Cancer is horrible, no matter the kind or severity.  It should not exist….we should have a cure by now instead of multiple different pills for sexual performance, or another new electronic tablet, or another new slimmer larger TV, or more pills to take care of the side effects from other pills…..!!!!  I have become very aware of “stuff” that is so unimportant.  Cancer has no prejudice….what matters is who you choose to spend your time with and how you choose to spend it.  It does not matter what you have or want, or who or what they think of you and your life.  Make yourself happy and spend the time you have in life with those who mean the most to you.
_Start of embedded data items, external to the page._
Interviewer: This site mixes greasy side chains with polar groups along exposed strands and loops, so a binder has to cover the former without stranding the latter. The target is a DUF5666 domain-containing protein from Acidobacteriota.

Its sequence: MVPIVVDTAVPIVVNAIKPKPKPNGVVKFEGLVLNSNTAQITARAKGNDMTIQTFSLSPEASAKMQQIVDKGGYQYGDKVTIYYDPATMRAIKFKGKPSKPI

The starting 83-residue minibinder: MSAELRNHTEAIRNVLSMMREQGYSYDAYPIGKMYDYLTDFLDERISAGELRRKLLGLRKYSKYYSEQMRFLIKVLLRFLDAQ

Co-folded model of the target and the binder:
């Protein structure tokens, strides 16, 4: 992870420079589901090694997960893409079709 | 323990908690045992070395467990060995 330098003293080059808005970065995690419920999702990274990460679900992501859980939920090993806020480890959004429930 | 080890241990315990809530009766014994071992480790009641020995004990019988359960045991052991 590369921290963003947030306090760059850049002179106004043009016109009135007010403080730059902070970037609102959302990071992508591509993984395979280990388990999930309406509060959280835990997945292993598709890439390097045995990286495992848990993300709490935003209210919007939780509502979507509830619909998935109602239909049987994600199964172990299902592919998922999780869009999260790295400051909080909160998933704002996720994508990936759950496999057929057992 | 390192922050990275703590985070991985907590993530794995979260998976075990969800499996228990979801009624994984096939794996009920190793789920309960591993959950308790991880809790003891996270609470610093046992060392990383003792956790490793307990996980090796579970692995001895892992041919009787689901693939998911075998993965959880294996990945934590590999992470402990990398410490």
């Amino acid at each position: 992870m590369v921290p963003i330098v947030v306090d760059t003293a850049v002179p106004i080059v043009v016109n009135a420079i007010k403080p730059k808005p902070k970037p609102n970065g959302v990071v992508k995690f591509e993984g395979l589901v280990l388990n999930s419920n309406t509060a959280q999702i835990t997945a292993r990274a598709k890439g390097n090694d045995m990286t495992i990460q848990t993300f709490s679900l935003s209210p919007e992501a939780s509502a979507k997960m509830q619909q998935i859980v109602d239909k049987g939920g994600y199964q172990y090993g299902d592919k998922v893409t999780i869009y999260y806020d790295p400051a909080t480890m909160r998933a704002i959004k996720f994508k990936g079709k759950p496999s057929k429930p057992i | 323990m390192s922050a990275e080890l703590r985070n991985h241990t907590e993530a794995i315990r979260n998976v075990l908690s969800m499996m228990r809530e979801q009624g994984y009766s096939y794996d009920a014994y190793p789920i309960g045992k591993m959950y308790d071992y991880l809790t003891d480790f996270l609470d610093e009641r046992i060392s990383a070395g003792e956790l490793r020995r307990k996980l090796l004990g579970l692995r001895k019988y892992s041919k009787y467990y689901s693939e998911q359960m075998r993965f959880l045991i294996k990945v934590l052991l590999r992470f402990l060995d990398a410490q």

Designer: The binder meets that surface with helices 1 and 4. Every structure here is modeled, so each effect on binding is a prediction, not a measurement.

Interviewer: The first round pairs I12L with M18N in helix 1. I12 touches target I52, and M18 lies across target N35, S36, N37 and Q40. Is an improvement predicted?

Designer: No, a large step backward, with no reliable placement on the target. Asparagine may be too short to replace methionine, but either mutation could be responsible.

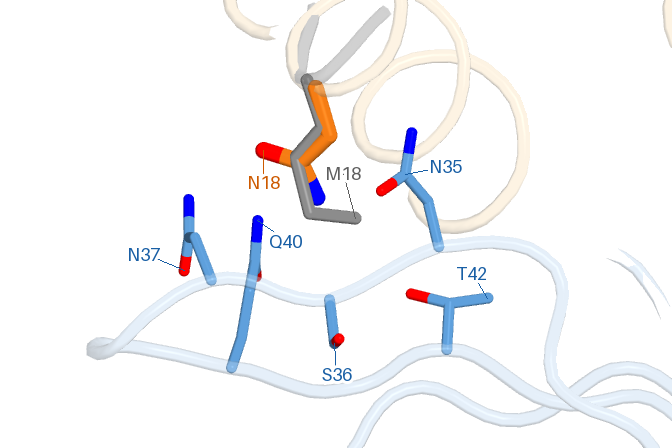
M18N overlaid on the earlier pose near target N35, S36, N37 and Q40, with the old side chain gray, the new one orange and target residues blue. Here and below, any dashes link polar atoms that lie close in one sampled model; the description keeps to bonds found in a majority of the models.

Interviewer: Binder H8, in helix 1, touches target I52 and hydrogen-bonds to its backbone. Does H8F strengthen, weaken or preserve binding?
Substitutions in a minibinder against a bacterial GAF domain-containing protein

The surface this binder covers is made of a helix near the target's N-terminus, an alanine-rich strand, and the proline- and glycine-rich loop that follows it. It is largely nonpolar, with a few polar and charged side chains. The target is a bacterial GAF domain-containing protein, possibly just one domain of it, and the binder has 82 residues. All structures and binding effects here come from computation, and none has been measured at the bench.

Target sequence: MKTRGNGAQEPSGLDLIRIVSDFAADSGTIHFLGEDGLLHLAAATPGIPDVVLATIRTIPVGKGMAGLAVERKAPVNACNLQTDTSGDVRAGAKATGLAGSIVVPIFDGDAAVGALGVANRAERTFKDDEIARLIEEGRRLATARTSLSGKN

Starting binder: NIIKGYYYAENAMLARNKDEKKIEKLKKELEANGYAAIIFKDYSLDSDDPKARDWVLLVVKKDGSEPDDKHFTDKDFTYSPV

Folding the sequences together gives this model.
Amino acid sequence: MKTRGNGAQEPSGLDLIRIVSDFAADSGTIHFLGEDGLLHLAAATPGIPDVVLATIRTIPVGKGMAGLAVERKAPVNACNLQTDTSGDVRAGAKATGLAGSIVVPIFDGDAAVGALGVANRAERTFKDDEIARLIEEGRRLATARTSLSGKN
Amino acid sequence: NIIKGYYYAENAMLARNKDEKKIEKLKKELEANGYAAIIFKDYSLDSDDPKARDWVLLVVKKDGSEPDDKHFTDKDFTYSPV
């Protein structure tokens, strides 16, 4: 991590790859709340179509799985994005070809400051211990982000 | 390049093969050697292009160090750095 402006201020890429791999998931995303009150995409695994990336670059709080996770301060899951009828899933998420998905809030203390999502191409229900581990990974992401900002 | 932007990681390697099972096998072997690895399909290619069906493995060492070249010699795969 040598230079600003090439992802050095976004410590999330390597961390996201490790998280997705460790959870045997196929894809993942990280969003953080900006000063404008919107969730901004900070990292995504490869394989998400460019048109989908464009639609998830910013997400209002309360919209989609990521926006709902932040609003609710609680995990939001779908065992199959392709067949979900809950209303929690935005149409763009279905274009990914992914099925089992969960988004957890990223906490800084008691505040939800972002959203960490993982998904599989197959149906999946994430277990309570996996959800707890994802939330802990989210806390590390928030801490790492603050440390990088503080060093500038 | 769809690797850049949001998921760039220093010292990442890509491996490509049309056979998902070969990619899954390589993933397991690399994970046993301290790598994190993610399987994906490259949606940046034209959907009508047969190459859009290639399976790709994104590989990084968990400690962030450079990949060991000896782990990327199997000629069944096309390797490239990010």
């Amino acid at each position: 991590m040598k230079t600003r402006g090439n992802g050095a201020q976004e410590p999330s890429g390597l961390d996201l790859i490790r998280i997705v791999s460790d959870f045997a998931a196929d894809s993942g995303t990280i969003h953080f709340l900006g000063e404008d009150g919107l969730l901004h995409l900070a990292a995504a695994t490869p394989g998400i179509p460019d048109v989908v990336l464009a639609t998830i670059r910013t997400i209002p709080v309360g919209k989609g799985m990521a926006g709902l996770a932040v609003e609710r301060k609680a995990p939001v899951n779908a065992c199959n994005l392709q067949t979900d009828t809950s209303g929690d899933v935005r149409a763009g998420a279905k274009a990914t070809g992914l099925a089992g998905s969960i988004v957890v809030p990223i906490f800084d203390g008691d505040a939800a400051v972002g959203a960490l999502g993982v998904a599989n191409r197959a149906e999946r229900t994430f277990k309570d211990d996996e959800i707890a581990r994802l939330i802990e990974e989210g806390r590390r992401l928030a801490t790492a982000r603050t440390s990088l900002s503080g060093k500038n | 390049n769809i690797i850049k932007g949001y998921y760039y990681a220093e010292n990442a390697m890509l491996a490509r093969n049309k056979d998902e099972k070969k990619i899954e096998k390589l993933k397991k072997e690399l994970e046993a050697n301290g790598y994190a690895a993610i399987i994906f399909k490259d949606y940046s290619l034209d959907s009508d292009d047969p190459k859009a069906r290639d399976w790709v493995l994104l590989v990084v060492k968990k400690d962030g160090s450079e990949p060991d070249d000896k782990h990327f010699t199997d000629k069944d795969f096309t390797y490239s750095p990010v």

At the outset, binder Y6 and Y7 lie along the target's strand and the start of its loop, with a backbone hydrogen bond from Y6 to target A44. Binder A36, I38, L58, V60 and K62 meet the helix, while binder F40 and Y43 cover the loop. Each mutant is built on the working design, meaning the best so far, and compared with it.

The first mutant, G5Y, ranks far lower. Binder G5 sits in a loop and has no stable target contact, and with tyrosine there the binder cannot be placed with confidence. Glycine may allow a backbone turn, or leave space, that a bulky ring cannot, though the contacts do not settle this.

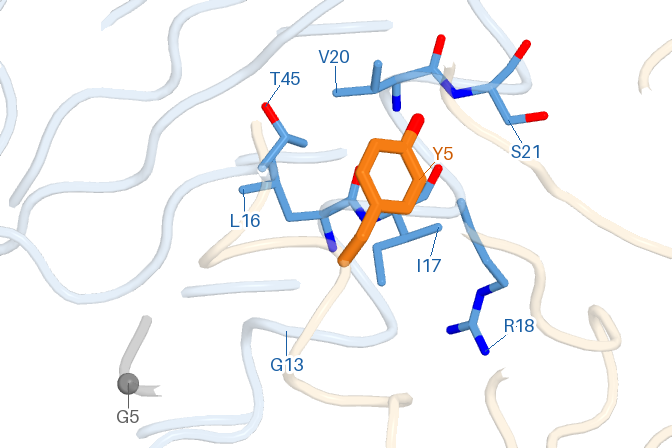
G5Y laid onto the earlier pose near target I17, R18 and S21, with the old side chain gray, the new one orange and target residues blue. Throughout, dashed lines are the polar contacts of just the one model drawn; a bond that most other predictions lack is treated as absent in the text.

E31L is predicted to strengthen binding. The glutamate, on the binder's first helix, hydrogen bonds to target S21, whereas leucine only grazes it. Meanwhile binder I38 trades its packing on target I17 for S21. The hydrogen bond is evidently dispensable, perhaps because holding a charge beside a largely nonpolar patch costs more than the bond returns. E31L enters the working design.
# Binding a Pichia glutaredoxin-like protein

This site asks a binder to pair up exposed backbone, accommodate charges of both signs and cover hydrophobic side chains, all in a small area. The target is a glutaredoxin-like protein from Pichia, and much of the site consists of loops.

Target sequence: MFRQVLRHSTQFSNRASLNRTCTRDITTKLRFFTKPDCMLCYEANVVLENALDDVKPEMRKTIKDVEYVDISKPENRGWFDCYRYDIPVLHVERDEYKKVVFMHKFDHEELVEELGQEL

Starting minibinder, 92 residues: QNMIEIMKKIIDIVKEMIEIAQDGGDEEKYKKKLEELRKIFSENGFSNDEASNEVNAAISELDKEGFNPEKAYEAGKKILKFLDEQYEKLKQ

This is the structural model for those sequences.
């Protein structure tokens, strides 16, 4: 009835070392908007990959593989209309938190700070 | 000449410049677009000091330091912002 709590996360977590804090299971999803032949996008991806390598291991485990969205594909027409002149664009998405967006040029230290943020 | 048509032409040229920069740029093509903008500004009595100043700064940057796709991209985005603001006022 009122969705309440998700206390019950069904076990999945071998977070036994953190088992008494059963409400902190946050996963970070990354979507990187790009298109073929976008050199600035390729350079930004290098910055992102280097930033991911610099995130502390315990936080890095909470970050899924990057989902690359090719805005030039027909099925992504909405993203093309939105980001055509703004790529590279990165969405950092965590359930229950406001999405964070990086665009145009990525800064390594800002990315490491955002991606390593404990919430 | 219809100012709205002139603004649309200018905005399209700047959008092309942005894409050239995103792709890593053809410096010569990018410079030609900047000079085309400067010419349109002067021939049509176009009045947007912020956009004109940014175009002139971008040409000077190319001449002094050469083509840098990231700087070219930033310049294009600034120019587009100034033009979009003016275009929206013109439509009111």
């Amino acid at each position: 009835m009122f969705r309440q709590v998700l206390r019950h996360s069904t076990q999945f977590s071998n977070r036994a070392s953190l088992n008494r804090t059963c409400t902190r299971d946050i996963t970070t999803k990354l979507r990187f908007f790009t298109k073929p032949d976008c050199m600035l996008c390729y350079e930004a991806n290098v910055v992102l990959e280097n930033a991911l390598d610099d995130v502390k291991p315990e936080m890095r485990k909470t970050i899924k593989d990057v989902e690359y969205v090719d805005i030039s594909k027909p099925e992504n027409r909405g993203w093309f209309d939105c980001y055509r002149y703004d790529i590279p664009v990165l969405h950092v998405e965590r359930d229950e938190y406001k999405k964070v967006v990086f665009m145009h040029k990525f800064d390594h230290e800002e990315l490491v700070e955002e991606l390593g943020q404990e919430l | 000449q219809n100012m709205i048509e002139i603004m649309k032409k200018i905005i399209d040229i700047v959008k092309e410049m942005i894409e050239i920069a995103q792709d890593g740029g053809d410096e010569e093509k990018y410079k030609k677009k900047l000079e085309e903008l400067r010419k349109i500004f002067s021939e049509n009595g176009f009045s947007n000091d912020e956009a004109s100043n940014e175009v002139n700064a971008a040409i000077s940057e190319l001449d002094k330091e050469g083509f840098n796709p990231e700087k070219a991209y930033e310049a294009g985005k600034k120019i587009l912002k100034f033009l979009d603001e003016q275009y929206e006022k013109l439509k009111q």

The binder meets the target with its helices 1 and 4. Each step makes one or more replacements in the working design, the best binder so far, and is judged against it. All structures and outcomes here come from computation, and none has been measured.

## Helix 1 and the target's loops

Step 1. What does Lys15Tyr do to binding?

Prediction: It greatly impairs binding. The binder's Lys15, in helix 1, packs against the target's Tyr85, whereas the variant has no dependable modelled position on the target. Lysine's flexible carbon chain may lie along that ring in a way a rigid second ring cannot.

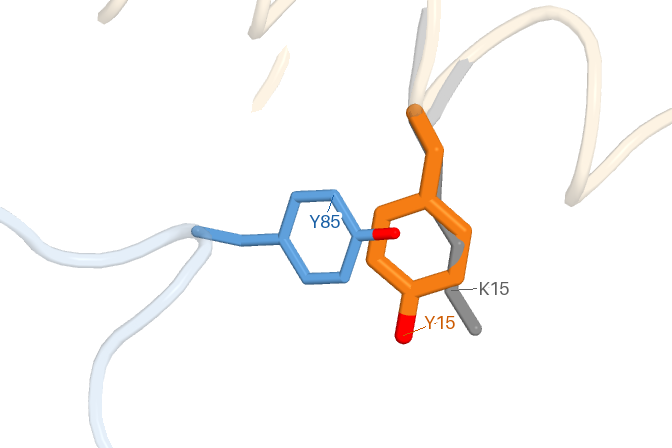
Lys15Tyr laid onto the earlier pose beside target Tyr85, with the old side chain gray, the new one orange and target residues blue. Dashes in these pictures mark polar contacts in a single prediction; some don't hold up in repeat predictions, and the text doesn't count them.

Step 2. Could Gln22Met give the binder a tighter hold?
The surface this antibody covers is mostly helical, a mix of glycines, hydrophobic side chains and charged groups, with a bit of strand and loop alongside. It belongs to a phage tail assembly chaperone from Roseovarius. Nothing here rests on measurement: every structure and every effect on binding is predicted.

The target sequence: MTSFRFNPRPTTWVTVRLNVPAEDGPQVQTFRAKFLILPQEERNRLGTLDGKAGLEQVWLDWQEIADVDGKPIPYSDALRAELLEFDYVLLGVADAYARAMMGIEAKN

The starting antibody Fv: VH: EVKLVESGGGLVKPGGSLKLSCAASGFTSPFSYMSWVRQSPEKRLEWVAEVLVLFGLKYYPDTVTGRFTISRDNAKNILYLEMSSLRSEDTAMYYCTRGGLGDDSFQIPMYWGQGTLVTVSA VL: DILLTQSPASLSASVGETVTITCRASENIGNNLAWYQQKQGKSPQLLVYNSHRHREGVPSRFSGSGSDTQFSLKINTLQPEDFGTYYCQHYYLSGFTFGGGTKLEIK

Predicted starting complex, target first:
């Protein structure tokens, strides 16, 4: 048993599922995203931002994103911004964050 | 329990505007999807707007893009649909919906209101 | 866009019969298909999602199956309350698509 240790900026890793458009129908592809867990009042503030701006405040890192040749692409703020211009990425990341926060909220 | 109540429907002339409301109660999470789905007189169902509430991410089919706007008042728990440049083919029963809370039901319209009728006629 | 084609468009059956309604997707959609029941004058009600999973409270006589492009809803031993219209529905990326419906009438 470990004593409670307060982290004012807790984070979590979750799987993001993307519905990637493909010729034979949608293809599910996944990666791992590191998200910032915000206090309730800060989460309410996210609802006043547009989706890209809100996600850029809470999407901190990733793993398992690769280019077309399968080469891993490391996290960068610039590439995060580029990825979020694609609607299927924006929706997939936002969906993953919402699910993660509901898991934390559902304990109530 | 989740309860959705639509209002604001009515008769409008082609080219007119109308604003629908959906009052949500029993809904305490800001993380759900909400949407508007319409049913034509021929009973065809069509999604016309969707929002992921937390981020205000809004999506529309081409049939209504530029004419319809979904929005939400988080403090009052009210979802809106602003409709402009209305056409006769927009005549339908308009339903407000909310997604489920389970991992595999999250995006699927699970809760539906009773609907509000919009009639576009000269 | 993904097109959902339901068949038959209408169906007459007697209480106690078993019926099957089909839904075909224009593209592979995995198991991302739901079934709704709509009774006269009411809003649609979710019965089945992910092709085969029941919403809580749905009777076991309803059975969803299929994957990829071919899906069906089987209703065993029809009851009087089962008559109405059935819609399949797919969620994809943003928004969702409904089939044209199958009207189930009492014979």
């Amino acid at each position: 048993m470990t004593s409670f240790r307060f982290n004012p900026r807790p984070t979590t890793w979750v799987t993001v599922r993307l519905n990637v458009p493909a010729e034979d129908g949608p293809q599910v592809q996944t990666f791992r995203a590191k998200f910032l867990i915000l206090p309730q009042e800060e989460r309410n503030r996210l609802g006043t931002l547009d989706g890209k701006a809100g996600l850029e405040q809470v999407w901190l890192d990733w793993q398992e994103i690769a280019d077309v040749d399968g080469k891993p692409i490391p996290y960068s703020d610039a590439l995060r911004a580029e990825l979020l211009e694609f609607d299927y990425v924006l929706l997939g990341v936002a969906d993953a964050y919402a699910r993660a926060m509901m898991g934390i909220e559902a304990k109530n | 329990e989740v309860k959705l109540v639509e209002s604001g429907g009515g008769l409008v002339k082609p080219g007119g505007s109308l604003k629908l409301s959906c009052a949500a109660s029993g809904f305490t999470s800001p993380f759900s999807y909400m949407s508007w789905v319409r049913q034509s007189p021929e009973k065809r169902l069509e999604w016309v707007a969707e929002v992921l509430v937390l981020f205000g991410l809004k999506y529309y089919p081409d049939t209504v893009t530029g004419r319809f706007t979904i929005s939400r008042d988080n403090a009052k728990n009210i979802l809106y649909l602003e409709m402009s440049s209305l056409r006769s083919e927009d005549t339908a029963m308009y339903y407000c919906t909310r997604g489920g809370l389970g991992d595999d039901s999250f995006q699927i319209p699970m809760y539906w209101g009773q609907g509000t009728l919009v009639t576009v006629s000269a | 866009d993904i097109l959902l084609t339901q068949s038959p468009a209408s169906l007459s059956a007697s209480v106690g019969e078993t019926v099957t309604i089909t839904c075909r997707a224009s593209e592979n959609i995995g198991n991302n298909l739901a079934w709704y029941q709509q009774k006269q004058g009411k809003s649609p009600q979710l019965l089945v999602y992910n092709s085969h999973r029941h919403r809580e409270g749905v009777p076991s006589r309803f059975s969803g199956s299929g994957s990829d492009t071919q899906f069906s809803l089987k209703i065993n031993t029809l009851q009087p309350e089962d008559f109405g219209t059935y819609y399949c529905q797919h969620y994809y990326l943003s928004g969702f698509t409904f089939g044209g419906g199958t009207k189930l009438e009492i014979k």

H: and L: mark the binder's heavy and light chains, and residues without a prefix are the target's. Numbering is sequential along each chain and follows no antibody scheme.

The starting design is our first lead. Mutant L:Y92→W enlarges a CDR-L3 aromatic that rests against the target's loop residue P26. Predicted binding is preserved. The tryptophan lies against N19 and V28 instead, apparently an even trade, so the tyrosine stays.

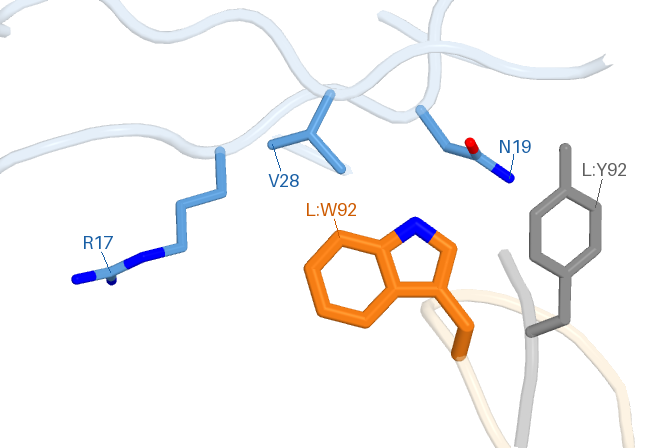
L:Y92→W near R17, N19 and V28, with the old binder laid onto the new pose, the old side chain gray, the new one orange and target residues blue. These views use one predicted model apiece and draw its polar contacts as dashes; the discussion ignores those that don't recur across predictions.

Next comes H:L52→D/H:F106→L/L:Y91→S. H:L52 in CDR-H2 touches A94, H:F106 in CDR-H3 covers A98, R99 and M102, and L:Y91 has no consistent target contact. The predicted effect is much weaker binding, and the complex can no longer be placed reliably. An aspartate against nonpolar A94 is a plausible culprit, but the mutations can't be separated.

With Kelly’s trials I have seen the most important person in the world to me crumble….While at the same time I have never seen more strength from anyone or anything in my entire life.  The things that she had to go through and endure have been agonizing to watch.  I can only imagine what it was like to actually go through….Kelly and I have talked about pretty much everything you could imagine.  I have often wondered if the roles were reversed how each of us would’ve handled it.  I jokingly said I would have been done in from the beginning because I don’t like to drink water so I would’ve been dehydrated early on.  I have made a point of trying to make Kelly smile or laugh every day since all of this started.  For the most part, I have been able to even if it’s for something stupid.  She says she wouldn’t have been as strong as me this last year….but I doubt that very much.  The things I have seen her do and accomplish have been nothing short of amazing.   She has fought and done everything she possibly could in defiance of this disease and continues to do so because that’s who she is.  She is a mother and wife and fights because that is what she HAS to do.  Because of who she is and the type of person she is there is no other option…..One of the many reasons I have loved her for so long.

I have a million and one fears about a million and one different things.  Kelly is the one who takes care of our home, our schedules, our plans…..everything.  It feels weird and wrong sometimes to talk or write about things like this, because she is still here.  And, honestly my own future is completely unknown.  If I have learned anything this past year is that I can only take care of the things that are within my control, but unfortunately that list is very small….so I do the best I can with the rest.  That would be my advice to anyone….

Someone asked me not that long ago, “Is there any doubt in your mind that you love Kelly?”….’Of course not.’  “Is there any doubt in your mind that she loves you?”….’Of course not.’  “Do you have any idea how rare and fortunate you are to have that?”  That is why I can say with a smile on my face and love in my heart, that ‘I am a very lucky man!’